→ Activity:
Only a slice of the listing below is wanted. Retype the lines from the one containing "Every structure here" through the one containing "## Design 1: Q29Y and Q66L", exactly, both ends included.
.....
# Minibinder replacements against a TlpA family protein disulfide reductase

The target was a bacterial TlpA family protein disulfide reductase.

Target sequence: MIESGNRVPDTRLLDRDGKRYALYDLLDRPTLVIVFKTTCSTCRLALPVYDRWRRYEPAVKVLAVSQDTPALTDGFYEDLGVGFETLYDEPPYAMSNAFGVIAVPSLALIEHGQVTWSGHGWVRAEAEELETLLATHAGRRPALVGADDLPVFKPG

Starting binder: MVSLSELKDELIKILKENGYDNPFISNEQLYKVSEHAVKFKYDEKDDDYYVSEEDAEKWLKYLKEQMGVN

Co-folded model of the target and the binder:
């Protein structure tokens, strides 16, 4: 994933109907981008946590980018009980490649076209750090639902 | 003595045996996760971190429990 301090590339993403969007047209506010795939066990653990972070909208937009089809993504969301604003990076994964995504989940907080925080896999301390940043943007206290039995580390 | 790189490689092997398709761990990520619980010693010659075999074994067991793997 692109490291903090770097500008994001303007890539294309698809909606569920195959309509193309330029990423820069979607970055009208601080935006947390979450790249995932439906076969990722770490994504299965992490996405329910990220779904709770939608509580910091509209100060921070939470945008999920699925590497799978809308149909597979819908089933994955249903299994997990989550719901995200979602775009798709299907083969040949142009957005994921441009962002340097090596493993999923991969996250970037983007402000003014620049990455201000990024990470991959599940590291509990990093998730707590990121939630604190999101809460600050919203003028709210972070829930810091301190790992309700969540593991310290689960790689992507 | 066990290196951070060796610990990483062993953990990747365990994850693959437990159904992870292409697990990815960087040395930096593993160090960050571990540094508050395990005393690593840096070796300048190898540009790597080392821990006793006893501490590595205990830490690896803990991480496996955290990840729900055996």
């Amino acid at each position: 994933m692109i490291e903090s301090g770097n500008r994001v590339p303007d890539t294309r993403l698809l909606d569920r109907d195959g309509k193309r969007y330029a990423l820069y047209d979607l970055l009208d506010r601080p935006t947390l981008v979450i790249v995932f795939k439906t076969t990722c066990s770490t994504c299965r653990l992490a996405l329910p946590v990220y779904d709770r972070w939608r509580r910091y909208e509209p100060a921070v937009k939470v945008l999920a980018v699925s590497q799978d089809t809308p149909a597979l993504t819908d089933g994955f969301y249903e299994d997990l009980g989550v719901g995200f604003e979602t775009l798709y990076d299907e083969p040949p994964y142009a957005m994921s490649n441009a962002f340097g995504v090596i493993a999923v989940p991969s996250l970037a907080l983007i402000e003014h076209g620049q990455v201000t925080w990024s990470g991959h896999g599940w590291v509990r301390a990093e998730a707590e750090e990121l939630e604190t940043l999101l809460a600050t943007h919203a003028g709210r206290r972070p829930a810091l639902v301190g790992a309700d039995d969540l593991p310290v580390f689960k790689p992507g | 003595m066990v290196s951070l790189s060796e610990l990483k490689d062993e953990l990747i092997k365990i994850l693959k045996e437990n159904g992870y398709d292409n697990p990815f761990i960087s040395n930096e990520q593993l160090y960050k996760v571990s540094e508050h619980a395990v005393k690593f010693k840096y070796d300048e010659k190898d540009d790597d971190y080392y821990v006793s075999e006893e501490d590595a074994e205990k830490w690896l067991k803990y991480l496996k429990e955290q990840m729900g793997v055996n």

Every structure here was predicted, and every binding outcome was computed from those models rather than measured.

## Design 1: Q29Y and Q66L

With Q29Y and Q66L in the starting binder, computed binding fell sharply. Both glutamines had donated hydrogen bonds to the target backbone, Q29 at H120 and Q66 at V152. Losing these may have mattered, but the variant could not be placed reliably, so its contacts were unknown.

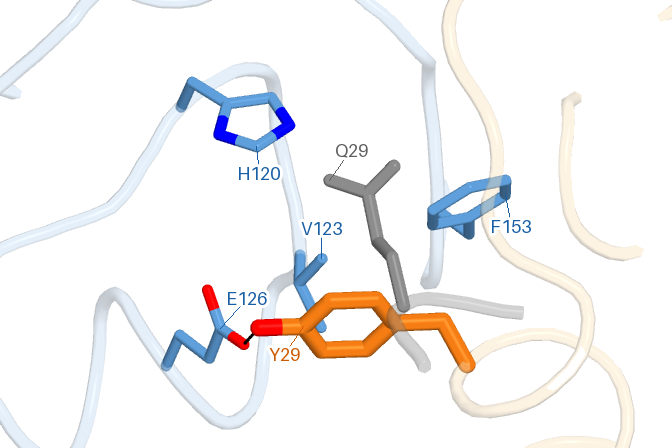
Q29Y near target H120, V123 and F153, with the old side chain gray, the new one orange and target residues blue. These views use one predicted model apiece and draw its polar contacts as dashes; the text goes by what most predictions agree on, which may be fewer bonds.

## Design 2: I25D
.....
→ Answer space:
Every structure here was predicted, and every binding outcome was computed from those models rather than measured.

## Design 1: Q29Y and Q66L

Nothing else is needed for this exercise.